▸ EXERCISE
Reproduce the entries shown below only from the line with "How does it sit?" down to the line with "Biochemist: Take the", keeping both end lines and copying each one exactly.

--- --- ---

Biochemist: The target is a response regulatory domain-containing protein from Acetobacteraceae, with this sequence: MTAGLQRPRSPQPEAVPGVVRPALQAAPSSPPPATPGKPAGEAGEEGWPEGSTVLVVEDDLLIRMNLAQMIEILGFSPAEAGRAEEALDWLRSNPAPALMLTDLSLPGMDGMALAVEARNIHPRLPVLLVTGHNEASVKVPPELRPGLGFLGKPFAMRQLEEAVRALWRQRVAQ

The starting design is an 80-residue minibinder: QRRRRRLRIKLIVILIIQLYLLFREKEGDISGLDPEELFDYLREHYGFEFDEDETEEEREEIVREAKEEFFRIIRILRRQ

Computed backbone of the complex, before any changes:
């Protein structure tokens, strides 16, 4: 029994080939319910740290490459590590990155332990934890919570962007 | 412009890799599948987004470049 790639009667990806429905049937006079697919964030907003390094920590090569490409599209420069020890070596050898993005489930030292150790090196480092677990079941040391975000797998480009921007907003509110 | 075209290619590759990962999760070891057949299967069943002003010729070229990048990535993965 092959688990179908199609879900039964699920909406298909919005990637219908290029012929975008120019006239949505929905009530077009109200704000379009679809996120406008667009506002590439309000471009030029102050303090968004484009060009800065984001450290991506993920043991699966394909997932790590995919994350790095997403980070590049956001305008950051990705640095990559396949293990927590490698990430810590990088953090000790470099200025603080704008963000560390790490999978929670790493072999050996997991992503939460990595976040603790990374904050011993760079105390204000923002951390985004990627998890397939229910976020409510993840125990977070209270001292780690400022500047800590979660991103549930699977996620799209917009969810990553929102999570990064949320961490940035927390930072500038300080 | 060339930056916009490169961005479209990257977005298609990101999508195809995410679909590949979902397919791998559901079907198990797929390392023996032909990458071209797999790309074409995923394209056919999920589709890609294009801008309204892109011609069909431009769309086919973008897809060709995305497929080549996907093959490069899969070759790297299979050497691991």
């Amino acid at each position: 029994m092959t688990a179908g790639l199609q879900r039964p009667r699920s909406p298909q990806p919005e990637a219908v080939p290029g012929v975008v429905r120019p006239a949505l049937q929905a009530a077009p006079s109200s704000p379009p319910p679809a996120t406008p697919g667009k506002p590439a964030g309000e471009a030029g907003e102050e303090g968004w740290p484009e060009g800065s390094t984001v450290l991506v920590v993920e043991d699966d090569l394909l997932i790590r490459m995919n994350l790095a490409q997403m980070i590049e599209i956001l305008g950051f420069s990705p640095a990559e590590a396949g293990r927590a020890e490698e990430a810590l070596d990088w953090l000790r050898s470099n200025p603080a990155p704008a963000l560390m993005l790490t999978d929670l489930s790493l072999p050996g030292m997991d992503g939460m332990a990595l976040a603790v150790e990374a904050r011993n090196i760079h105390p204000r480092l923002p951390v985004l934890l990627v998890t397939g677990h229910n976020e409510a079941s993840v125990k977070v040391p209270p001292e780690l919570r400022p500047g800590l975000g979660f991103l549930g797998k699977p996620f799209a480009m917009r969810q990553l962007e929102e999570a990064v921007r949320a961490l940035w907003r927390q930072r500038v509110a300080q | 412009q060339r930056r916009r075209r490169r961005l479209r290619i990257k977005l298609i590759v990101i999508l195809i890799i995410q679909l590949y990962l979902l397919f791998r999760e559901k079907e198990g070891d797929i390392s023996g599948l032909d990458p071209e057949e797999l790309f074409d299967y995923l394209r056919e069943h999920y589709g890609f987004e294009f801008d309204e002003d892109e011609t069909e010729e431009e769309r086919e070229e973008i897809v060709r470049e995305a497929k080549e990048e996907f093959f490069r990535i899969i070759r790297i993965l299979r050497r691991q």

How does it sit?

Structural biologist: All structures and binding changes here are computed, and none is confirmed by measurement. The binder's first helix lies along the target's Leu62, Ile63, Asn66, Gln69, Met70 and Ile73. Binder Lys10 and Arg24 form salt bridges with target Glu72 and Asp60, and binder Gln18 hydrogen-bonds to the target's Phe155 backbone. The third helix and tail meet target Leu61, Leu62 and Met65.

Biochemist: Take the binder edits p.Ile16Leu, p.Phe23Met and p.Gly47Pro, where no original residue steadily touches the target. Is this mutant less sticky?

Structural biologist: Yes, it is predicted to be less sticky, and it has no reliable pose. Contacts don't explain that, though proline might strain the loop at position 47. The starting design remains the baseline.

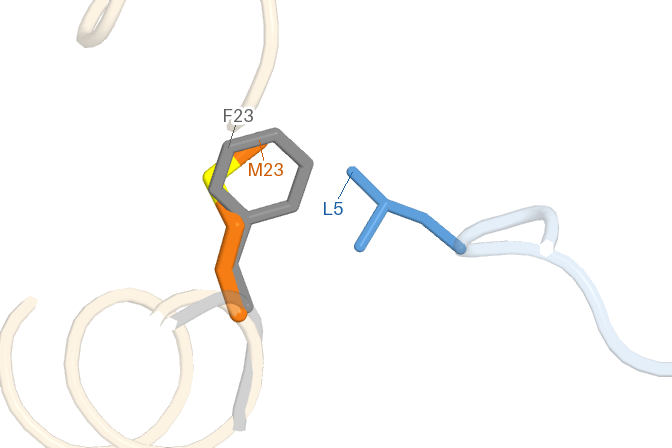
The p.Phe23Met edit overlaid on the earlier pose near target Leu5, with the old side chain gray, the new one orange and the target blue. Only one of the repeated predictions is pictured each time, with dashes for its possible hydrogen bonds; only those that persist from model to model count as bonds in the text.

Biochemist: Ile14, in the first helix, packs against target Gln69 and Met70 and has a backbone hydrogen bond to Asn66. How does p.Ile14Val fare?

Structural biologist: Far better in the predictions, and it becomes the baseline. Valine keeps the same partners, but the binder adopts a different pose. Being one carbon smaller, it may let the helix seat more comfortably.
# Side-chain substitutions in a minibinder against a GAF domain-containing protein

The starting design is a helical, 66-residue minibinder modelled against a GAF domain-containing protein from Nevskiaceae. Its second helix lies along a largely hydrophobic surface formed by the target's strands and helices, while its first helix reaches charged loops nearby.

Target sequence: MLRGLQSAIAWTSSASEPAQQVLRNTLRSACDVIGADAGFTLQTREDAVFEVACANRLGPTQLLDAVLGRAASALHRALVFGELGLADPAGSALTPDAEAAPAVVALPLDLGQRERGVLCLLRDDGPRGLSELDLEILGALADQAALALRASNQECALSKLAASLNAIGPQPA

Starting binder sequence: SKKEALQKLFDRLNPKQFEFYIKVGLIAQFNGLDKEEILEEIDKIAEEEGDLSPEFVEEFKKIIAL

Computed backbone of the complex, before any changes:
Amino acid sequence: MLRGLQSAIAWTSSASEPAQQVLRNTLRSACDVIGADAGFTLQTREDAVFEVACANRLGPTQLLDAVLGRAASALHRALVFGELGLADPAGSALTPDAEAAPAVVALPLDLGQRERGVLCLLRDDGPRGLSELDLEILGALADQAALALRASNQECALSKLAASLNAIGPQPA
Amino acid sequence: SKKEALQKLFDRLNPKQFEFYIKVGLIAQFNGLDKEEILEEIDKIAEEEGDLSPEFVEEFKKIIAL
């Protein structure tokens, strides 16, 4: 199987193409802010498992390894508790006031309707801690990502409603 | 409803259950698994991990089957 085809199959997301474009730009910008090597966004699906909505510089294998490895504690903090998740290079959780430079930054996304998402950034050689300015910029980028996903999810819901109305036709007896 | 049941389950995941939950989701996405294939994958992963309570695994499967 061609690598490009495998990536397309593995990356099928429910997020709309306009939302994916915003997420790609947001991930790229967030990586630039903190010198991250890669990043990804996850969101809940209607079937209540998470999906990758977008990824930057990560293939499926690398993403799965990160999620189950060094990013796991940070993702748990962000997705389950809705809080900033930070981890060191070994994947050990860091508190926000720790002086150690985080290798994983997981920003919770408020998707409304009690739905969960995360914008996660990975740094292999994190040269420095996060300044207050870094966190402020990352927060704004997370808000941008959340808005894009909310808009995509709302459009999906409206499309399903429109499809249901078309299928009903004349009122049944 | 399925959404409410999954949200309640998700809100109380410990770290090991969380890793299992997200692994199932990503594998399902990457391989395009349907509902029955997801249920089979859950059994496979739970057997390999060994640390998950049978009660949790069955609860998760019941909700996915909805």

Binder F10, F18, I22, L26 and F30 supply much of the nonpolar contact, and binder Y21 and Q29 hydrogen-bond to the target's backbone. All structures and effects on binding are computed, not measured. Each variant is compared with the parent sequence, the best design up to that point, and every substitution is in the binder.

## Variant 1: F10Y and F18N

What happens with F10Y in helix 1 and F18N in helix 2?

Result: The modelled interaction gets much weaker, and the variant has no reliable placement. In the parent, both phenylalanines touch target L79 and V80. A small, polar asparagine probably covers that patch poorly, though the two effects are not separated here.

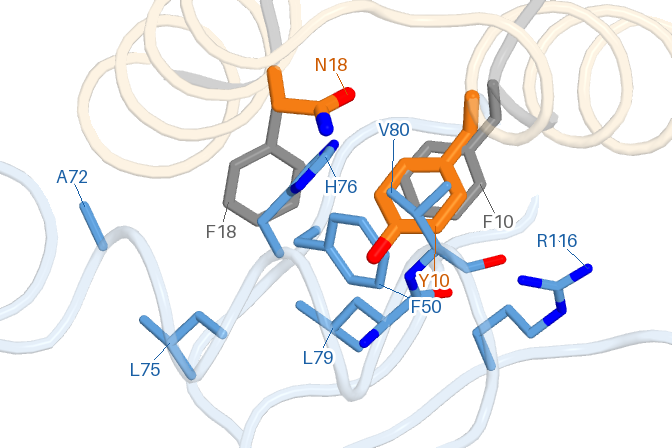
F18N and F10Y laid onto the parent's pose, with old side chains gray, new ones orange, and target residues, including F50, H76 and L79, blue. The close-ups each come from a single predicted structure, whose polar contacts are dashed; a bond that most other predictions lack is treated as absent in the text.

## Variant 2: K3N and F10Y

--- --- ---

▸ TASK RESPONSE
How does it sit?

Structural biologist: All structures and binding changes here are computed, and none is confirmed by measurement. The binder's first helix lies along the target's Leu62, Ile63, Asn66, Gln69, Met70 and Ile73. Binder Lys10 and Arg24 form salt bridges with target Glu72 and Asp60, and binder Gln18 hydrogen-bonds to the target's Phe155 backbone. The third helix and tail meet target Leu61, Leu62 and Met65.

Biochemist: Take the binder edits p.Ile16Leu, p.Phe23Met and p.Gly47Pro, where no original residue steadily touches the target. Is this mutant less sticky?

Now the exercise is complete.